Due anni dopo vi fu la prima ripresa del titolo e siccome il proverbio dice che sbagliando si impara, non precisando se a far meglio o peggio, la direzione artistica si produsse in qualcosa di ancora più clamoroso ed assurdo. Protagonista annunciata era Norma Fantini, cantante italiana dell’Unter den Linden sulle opere del tardo Verdi ed Aida in ogni angolo del mondo. Buono e non ultimo nel teatro del direttore musicale Daniel Barenboim, con cui fu Aida proprio a Berlino qualche mese prima delle previste recite scaligere. Dopo un anno di permanenza in cartellone, Norma Fantini sparì nel nulla un paio di mesi prima delle recite ed il teatro dovette correre ai ripari in fretta e furia senza nemmeno occuparsi di fornire spiegazioni. Che non sarebbero state molto diverse dal fatto che all’improvviso una cantante che era sempre la stessa di quando era stata scritturata dagli uffici milanesi per riprendere Aida a Milano e nella tourneé in Israele, non era più gradita a Barenboim, che l’aveva cestinata lasciando il teatro in braghe di tela. Si recuperarono un soprano all’epoca sconosciuto, Maria José Siri e l’ancor più sconosciuta Manon Feubel ( anche tappabuco sulla Lucrezia Contarini dei Foscari, per poi a tornare nel nulla da cui  venuta), mentre Violeta Urmana rimase, come da programma, su alcune delle ultime recite.  Il reddere ationem di scelte artistiche dissennate non si ebbe con la Siri salvatrice, dato che la sua dolce voce lirica era ancora fresca, ma sul ruolo di Amneris ed, evento inaspettato, nella direzione d’orchestra! Mezzosoprani designati per quella ripresa erano l’astro emergente, la russa Anna Smirnova, voce importante, ma periclitantea sul piano tecnico,stilistico e scenico. Seconda, da affiancare all’Urmana, la rodata Luciana d’Intino.

La seconda ripresa di Aida fu una catastrofe! La Smirnova si era già esibita in alcune illuminanti recite nel precedente Don Carlo diretto da Daniele Gatti, in seconda compagnia, dietro strabordante Dolora Zajik, trionfatrice della produzione. Eppure la direzione artistica della Scala, sull’onda di un curriculum invidiabile della giovane russa, già approdata ad esibirsi con i vari Maazel, Metha, Oren etc, non trasse alcuna lecita e doverosa conclusione dopo quella Eboli tanto rozza ed andò avanti col suo progetto, anziché correre tempestivamente ai ripari, magari proprio dalla Zajik (la migliore tra le Amneris del nostro tempo che ha continuato, ignorata dalla Scala, ad esibirsi in estate a Verona ….).
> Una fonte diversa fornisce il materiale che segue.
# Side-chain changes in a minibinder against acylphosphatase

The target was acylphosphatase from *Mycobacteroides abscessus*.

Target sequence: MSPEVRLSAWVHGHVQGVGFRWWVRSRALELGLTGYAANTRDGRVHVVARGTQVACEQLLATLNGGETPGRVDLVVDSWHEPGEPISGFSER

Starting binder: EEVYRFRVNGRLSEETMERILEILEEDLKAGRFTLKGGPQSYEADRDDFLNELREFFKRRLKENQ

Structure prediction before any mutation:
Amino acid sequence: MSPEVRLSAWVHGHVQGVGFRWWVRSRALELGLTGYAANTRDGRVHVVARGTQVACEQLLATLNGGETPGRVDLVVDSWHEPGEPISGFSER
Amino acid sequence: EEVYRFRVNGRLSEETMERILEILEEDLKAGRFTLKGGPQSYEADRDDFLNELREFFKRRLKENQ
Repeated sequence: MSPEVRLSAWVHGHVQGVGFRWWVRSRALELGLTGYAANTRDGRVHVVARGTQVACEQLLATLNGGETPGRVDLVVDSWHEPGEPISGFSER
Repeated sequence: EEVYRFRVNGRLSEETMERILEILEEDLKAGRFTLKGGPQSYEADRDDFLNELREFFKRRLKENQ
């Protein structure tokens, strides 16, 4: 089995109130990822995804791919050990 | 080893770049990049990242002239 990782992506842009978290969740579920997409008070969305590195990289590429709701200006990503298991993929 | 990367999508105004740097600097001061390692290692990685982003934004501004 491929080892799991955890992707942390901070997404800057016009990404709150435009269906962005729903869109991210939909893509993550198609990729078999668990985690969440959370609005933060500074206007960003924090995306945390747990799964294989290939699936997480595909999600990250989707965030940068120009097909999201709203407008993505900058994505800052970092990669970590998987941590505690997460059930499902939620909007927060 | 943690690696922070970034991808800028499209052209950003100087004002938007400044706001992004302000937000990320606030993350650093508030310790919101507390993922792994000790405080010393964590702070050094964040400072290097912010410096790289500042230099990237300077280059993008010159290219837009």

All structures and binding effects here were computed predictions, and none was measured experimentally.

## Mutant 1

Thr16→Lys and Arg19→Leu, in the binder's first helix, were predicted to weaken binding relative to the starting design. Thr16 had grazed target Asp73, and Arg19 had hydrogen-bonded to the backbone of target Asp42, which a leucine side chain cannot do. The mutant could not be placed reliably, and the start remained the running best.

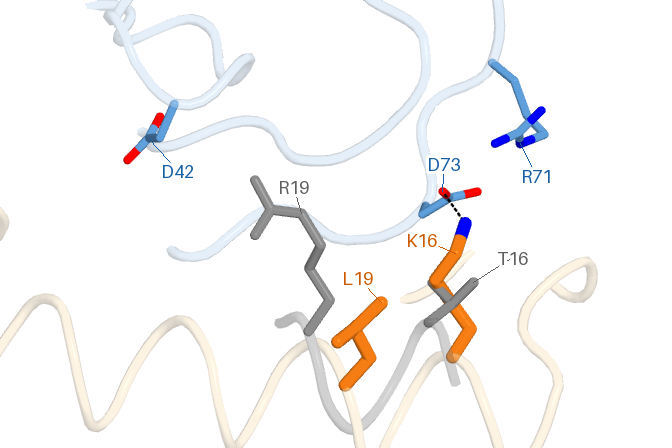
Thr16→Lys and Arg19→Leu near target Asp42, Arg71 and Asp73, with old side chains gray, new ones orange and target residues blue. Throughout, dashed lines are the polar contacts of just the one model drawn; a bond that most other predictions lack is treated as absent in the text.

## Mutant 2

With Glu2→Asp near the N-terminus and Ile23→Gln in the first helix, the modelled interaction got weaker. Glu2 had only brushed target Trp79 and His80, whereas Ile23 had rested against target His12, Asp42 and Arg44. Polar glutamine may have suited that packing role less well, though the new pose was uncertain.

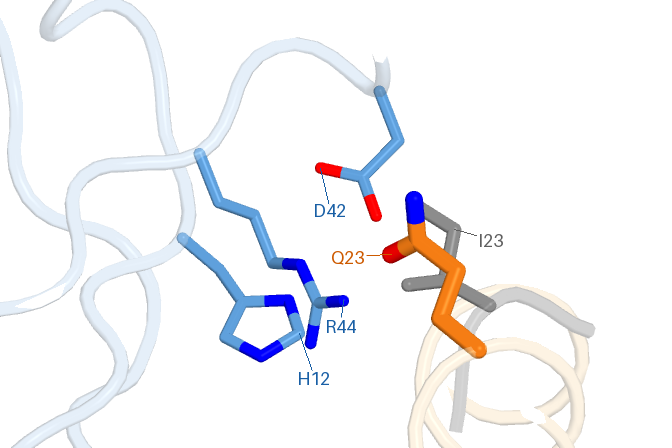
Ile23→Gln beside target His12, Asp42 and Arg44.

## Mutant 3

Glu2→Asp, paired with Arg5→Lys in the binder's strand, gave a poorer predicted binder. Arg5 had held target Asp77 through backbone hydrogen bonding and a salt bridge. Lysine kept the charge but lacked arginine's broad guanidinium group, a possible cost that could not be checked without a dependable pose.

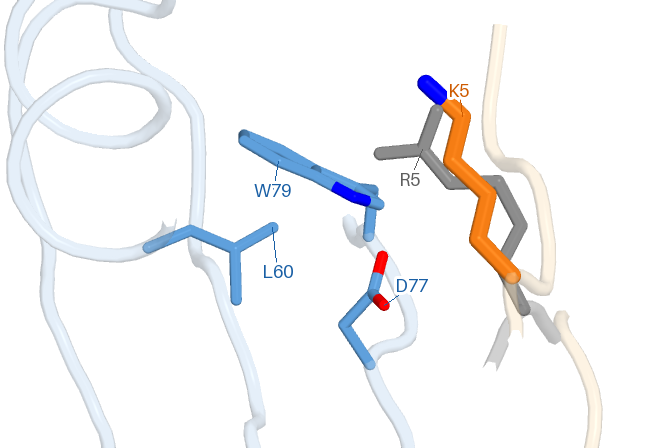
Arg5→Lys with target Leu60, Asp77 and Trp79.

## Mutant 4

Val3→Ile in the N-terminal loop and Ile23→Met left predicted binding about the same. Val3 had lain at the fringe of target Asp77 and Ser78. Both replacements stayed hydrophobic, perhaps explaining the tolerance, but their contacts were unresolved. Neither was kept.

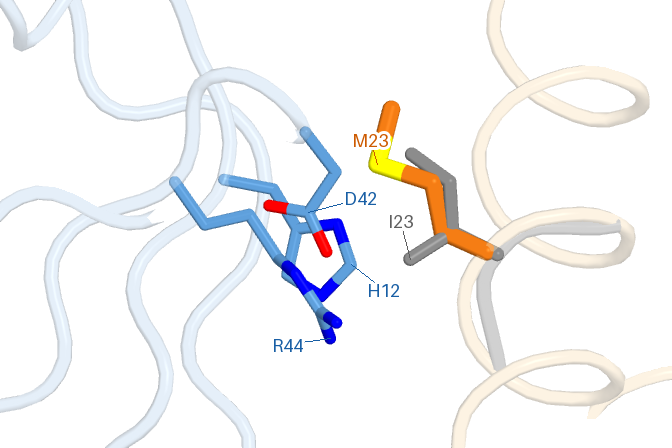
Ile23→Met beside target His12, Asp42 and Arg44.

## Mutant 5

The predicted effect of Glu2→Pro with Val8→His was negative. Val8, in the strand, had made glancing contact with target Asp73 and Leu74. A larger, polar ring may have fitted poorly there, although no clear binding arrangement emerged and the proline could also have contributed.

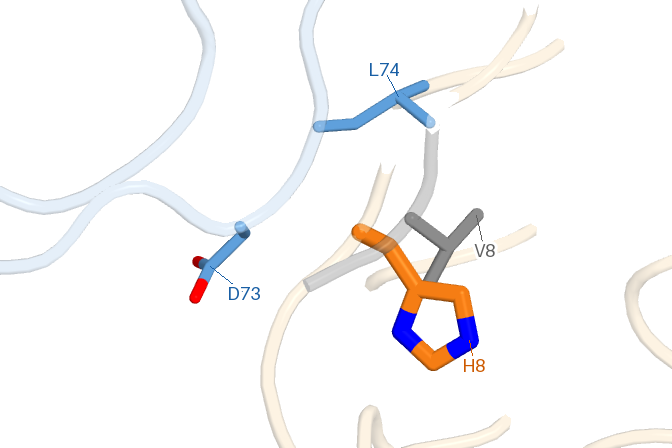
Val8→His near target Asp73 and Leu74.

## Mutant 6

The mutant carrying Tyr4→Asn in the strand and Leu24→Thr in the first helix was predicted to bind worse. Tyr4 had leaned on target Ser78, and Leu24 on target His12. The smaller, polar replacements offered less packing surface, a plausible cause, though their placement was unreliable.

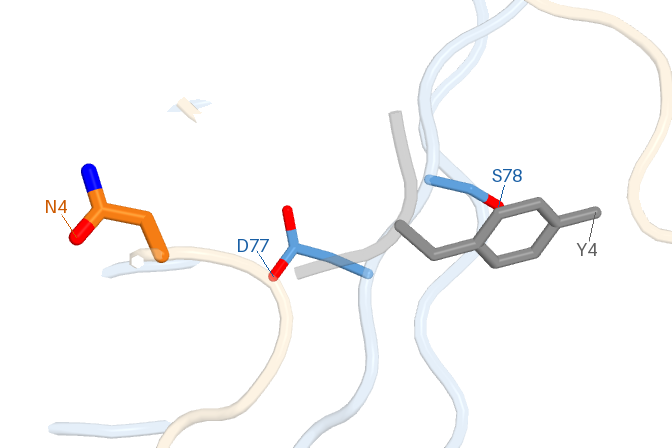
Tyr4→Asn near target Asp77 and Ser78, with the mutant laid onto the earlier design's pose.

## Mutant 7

Il naufragio della giovane Smirnova ebbe luogo nel silenzio glaciale del teatro esterefatto alla scena del giudizio, ove, al di là del canto, recitò più che sopra le righe, oltre ogni limite dell’ammissibile. Complice il direttore musicale, che non agì per moderare alcun effettaccio vocale, urlo e strale vocale, tutto si consumò inevitabilmente come storia già scritta.. Con lei il tenore Salvatore Licitra senza acuti e visibilmente infastidito dall’imprevedibile vai e vieni di tempi di di Barenboim ( una sera in chiusa al terzo atto lanciò pure la spada verso il podio ), un Juan Pons finito, fuori tempo in ogni senso. Barenboim fu responsabile della “non gestione” del tutto, dirigendo con una sciatteria mai vista sino a quel momento sul podio di Milano, tra clamorosi fuori tempo con i solisti e col coro. Ma le anche l’orchestra, imprecisa e scollata anche tra le varie sezioni, insomma,un disastro tale che. ad ogni recita accadeva sempre qualche nuovo incidente. Nel secondo cast l’Urmana venne liquidata anche del pregresso, mentre sopravvisse la coriacea ed acciaccata D’Intino, sbuffando platealmente ( e con ragione ) a pugni chiusi durante la scena del giudizio.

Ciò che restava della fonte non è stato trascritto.